Tuesday, 1 October 2013
Two Levels Turn Bearish on Cash SP500
In my September 24th posting I said “The line in the sand at both this [FoxPulse1] and the FoxPulse2 level would be a break of the horizontal trend line (in cyan) at 1681.96.” That level was broken yesterday and so these two levels (the Short and Intermediate) are now both bearish. Therefore, the aggregate reading on the cash SP500 is now 50% bullish. The FoxPulse1 (chart shown) will again turn bullish with a move above 1703.85 (green horizontal trend line) while it would take new highs to turn FoxPulse2 back bullish.
Note: The blog will not be updated again until October 9th.
Monday, 30 September 2013
The Level 1 (Short Term View) on Ten Year Bond Yields
This posting concludes the series of posts on the ten year bond yield. The FoxPulse5 and FoxPulse4 were bullish but each showed that a downward moving (in terms of yields) pulse was underway. Both the FoxPulse3 (medium term view) and FoxPulse2 (Intermediate term) have recently turned bearish.

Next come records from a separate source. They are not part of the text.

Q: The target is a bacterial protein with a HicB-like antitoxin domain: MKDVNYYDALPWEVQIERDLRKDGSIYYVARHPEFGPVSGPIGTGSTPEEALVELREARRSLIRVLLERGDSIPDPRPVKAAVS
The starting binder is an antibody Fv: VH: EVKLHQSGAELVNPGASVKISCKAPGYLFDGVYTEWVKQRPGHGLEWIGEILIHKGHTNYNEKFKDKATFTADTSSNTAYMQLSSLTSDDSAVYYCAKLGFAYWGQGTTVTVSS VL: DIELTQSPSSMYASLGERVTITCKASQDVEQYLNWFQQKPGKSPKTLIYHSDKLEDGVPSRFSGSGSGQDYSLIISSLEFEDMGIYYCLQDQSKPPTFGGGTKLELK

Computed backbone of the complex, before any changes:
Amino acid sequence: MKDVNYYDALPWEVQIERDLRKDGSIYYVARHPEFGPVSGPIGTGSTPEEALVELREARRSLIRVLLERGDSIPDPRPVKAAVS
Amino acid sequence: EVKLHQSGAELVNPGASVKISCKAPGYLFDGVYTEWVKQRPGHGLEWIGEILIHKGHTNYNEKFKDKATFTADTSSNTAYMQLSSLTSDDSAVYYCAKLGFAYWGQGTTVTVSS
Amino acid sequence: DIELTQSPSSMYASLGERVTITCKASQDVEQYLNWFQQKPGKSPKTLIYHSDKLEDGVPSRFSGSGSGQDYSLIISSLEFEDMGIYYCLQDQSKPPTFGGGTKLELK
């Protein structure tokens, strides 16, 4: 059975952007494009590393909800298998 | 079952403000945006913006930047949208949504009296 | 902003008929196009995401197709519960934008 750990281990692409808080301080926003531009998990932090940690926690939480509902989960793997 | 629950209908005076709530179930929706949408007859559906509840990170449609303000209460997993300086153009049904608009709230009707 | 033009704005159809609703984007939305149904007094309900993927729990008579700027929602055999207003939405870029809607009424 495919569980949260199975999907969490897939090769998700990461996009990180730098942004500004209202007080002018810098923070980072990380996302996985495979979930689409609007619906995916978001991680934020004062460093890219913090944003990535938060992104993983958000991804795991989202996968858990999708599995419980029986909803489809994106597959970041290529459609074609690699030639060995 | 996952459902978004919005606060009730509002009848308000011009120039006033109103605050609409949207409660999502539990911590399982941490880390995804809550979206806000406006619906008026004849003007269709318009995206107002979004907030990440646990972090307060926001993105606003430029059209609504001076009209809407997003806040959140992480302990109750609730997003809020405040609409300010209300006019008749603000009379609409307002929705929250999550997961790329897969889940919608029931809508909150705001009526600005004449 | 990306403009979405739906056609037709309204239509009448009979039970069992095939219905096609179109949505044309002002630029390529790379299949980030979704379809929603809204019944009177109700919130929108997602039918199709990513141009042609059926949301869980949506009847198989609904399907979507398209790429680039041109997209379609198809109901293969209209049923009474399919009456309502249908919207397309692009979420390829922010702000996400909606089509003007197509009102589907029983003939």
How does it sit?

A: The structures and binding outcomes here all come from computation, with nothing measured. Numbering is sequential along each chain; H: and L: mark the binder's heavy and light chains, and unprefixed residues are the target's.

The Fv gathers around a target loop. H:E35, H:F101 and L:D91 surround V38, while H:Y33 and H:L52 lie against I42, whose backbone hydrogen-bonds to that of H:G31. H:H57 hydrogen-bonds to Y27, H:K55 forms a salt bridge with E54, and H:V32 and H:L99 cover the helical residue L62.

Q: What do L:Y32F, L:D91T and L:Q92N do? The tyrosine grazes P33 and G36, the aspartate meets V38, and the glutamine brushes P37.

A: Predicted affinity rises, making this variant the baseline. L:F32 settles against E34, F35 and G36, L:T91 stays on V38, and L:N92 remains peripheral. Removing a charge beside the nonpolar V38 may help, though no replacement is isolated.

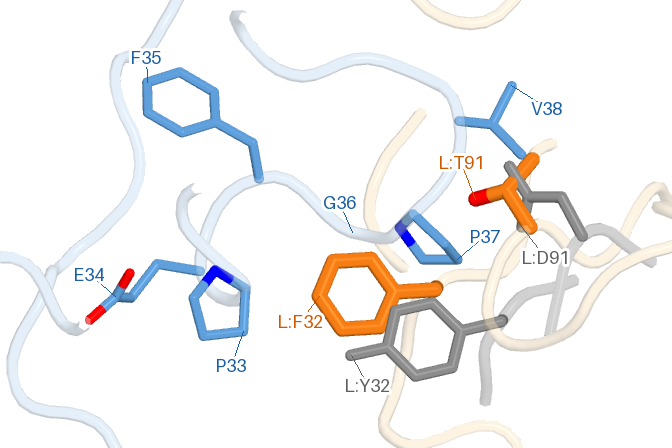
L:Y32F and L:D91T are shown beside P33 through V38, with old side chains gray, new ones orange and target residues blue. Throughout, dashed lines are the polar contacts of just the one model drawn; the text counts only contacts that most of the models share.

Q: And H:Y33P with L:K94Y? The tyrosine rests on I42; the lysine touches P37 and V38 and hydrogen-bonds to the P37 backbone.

The FoxPulse1 (Short term view) chart is shown today with the analysis beginning on August 27th. A bearish signal was generated when the Beta – X trendline was broken on September 11th. With the Y pulse not able to exceed the Delta peak we knew we had a new short term series underway from the September 5th high in yields.
It is clear that a bear trend is unfolding and that we are in the final pulse (Z) of the series that began at the September 5th high. That does not mean that the next series of pulses must break the down trend! At this point the chart will only turn bullish if; once the Z pulse completes, the Alpha pulse can break the Delta – Y trendline that is depicted in orange.
To recap, Levels 5 and 4 are bullish while levels 3, 2 and 1 are bearish on the ten year yield. Using the percentages presented September 19th, the aggregate reading on rising bond yields is only 15% bullish at this time.
Sunday, 29 September 2013
The Level 2 (Intermediate Term) View on Ten Year Bond Yields
Today continues the series of posts on the ten year bond yield. The first three charts in the series were the FoxPulse5, FoxPulse4 and FoxPulse3. The first two views (long and medium-long) were both bullish but each showed that a downward moving (in terms of yields) pulse was underway. The FoxPulse3 (medium term view) turned bearish on September 16th.
The FoxPulse2 (Intermediate term view) chart is shown today with the analysis beginning on July 3rd. It shows a complete trending series of pulses (Alpha – Beta –Delta – X – Y -Z) that ended on August 27th and brought higher yields. A new series then started on that date. After the FoxPulse3 turned bearish on September 16th, it was a bearish signal on the FoxPulse2 when the Alpha Pulse base (August 27th low at 27.07) was broken. This occurred on September 18th.
Confirmation that we are now in a bear market at this level (FoxPulse2; Intermediate view) is shown by the RSI. It has now broken below the support zone reserved for bull markets.
The price pulse model says that this chart will remain bearish unless the next upward pulse (Delta) breaks the current Alpha peak (29.84).
I will look at the FoxPulse1 chart next. To recap, Levels 5 and 4 are bullish while levels 3 and 2 are bearish on the ten year yield.